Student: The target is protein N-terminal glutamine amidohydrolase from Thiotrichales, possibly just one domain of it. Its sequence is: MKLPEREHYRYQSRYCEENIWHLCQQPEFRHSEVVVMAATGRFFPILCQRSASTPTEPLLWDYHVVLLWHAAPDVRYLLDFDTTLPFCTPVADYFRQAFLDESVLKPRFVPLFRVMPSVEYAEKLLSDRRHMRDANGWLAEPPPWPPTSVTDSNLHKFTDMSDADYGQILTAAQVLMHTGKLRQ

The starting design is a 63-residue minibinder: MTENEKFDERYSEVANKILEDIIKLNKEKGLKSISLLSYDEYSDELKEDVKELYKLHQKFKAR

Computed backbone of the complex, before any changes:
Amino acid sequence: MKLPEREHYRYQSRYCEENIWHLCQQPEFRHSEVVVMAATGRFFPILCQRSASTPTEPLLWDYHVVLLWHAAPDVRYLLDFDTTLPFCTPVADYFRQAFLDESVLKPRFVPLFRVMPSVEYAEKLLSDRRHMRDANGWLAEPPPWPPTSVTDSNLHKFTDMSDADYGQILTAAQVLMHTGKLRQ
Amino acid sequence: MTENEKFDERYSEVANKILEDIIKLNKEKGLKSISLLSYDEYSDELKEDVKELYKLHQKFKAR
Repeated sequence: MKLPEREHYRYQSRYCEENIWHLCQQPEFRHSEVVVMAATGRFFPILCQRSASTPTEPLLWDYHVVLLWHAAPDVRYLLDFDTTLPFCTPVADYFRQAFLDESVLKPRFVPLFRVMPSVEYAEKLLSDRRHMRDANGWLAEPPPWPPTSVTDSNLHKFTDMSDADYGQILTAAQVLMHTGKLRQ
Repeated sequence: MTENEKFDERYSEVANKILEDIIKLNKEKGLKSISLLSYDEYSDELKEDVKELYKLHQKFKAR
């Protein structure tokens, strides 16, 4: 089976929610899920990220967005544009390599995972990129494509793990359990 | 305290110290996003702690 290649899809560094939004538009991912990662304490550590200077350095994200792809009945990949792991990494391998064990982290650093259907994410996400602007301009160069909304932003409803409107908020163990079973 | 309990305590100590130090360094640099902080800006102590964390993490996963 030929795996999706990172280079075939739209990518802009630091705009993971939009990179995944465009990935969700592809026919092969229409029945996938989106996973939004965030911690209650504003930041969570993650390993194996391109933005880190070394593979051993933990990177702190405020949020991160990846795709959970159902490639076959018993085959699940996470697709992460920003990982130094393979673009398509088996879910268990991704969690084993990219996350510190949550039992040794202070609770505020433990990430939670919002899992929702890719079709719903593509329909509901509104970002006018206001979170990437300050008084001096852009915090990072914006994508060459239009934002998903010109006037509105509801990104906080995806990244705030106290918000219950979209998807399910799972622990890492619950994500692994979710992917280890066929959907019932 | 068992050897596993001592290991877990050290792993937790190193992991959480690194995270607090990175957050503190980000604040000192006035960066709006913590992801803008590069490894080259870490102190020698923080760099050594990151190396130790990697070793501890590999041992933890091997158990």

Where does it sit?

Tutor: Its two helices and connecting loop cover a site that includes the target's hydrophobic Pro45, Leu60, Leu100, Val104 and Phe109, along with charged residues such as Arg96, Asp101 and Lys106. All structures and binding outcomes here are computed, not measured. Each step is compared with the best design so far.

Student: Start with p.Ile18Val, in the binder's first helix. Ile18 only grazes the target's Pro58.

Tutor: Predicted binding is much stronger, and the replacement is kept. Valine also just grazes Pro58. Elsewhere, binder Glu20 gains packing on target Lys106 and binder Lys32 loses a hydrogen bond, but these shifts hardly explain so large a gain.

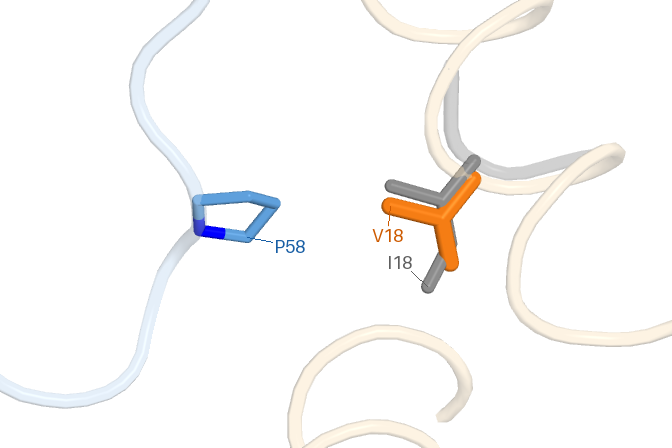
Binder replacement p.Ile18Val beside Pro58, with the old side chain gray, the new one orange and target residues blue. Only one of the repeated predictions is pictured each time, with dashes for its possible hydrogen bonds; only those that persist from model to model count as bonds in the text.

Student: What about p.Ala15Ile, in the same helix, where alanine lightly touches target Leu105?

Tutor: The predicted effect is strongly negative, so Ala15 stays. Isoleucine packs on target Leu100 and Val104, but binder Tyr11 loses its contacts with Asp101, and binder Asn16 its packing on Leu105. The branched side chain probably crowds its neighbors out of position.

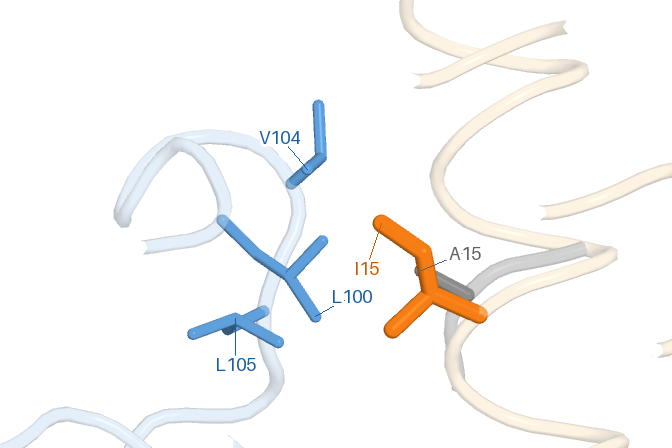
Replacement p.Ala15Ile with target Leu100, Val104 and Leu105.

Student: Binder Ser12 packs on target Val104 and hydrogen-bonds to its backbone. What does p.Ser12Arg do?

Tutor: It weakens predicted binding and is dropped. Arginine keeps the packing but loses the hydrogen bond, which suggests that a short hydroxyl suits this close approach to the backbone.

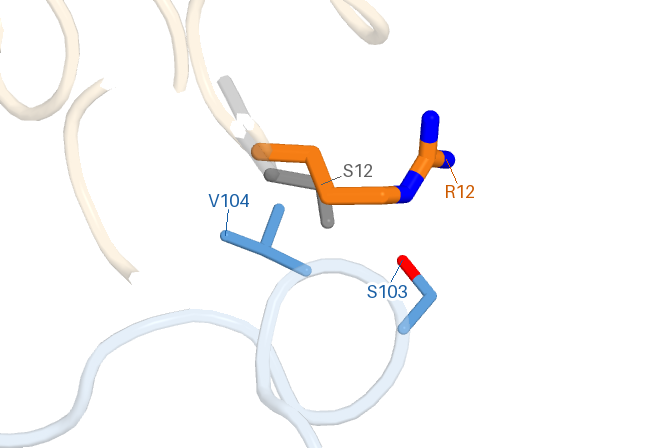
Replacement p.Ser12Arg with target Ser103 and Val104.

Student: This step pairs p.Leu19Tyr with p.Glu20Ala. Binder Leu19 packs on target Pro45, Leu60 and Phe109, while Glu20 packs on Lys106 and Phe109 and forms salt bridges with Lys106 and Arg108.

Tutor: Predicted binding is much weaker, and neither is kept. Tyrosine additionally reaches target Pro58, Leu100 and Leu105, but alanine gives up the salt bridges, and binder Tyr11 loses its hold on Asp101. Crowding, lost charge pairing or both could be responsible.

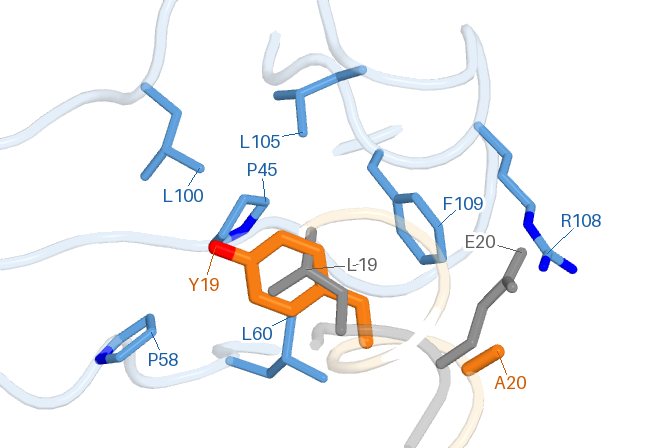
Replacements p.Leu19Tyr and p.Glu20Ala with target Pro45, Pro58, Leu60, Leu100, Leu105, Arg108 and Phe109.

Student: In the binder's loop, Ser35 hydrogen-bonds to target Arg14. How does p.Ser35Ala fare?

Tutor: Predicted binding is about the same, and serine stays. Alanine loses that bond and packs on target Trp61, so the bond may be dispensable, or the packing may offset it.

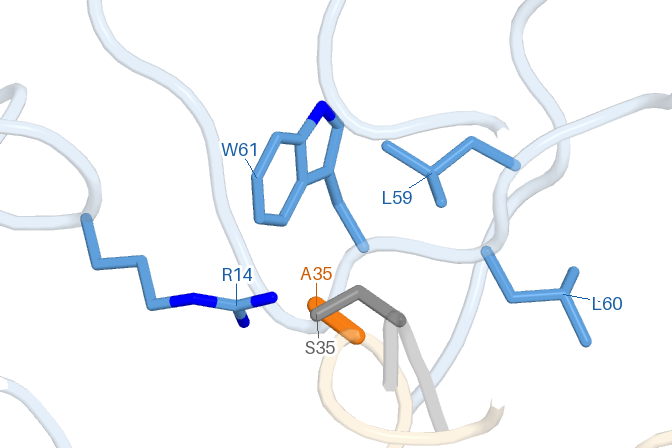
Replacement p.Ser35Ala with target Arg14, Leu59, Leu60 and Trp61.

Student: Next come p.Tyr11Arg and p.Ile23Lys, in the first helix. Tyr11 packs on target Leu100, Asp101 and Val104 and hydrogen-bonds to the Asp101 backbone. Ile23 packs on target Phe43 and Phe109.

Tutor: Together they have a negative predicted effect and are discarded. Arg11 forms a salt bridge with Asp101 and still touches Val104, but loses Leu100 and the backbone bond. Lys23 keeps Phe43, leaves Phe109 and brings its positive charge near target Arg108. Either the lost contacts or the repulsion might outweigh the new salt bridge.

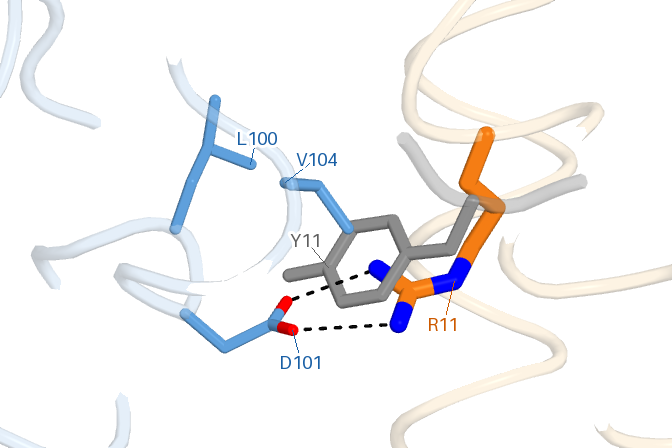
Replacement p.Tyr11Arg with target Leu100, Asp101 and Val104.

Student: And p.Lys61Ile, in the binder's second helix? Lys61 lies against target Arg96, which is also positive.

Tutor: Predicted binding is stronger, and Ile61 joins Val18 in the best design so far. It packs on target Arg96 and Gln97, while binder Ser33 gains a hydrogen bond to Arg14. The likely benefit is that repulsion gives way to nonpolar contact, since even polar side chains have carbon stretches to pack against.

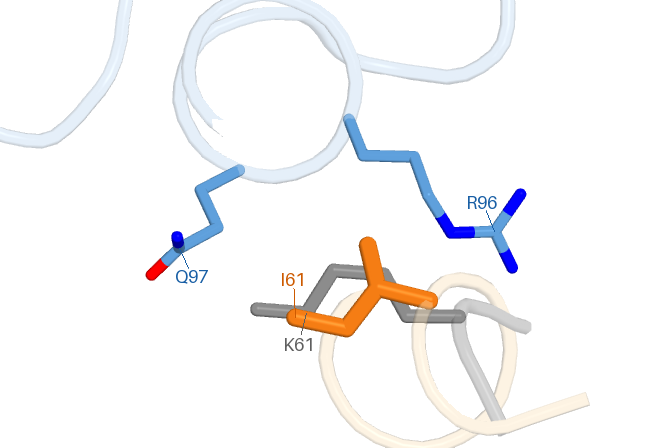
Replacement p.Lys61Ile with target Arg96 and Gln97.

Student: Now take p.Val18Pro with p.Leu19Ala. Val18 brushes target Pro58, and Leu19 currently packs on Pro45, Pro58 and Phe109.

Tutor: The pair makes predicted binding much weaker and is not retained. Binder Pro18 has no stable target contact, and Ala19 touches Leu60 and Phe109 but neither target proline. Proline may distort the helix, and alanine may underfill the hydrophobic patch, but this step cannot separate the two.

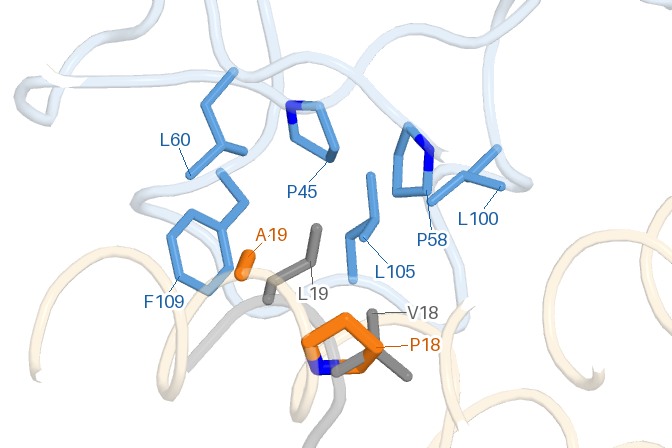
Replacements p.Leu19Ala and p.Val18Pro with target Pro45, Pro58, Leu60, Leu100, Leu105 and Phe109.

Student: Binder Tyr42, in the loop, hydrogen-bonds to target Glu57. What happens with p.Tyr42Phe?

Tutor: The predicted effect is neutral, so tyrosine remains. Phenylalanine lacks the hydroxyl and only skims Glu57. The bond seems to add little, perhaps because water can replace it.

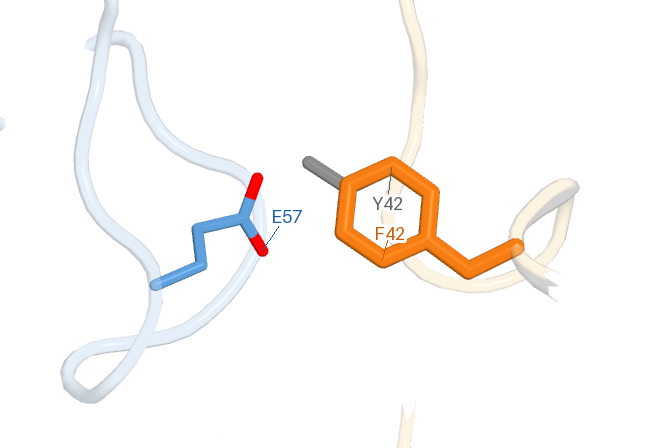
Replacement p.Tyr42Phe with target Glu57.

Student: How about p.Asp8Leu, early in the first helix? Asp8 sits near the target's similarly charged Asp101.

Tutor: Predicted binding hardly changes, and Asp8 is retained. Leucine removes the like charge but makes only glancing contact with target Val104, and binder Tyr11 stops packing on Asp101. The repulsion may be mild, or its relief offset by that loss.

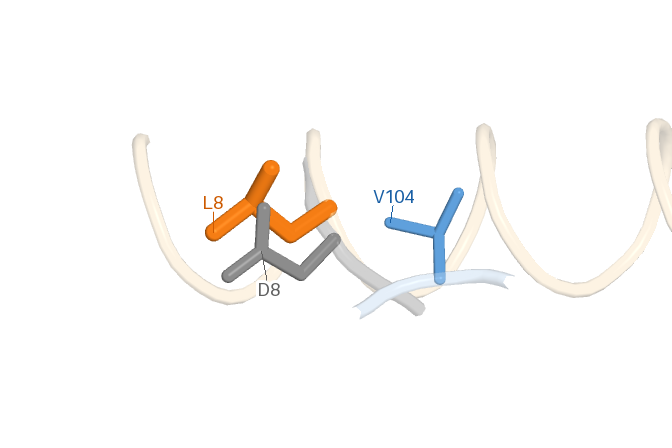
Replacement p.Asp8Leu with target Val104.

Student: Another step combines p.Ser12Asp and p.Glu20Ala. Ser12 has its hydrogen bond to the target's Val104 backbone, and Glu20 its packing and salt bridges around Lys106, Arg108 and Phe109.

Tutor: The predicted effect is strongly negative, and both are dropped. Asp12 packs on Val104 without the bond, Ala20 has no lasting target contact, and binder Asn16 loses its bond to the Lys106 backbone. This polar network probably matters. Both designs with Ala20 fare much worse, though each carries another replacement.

■ EXERCISE DETAILS
Would you print exactly and only the lines of the material above that run from the line with "Replacements p.Leu19Tyr and" through the line with "Student: In the", both included?

■ SOLUTION TO THIS PROBLEM
Replacements p.Leu19Tyr and p.Glu20Ala with target Pro45, Pro58, Leu60, Leu100, Leu105, Arg108 and Phe109.

Student: In the binder's loop, Ser35 hydrogen-bonds to target Arg14. How does p.Ser35Ala fare?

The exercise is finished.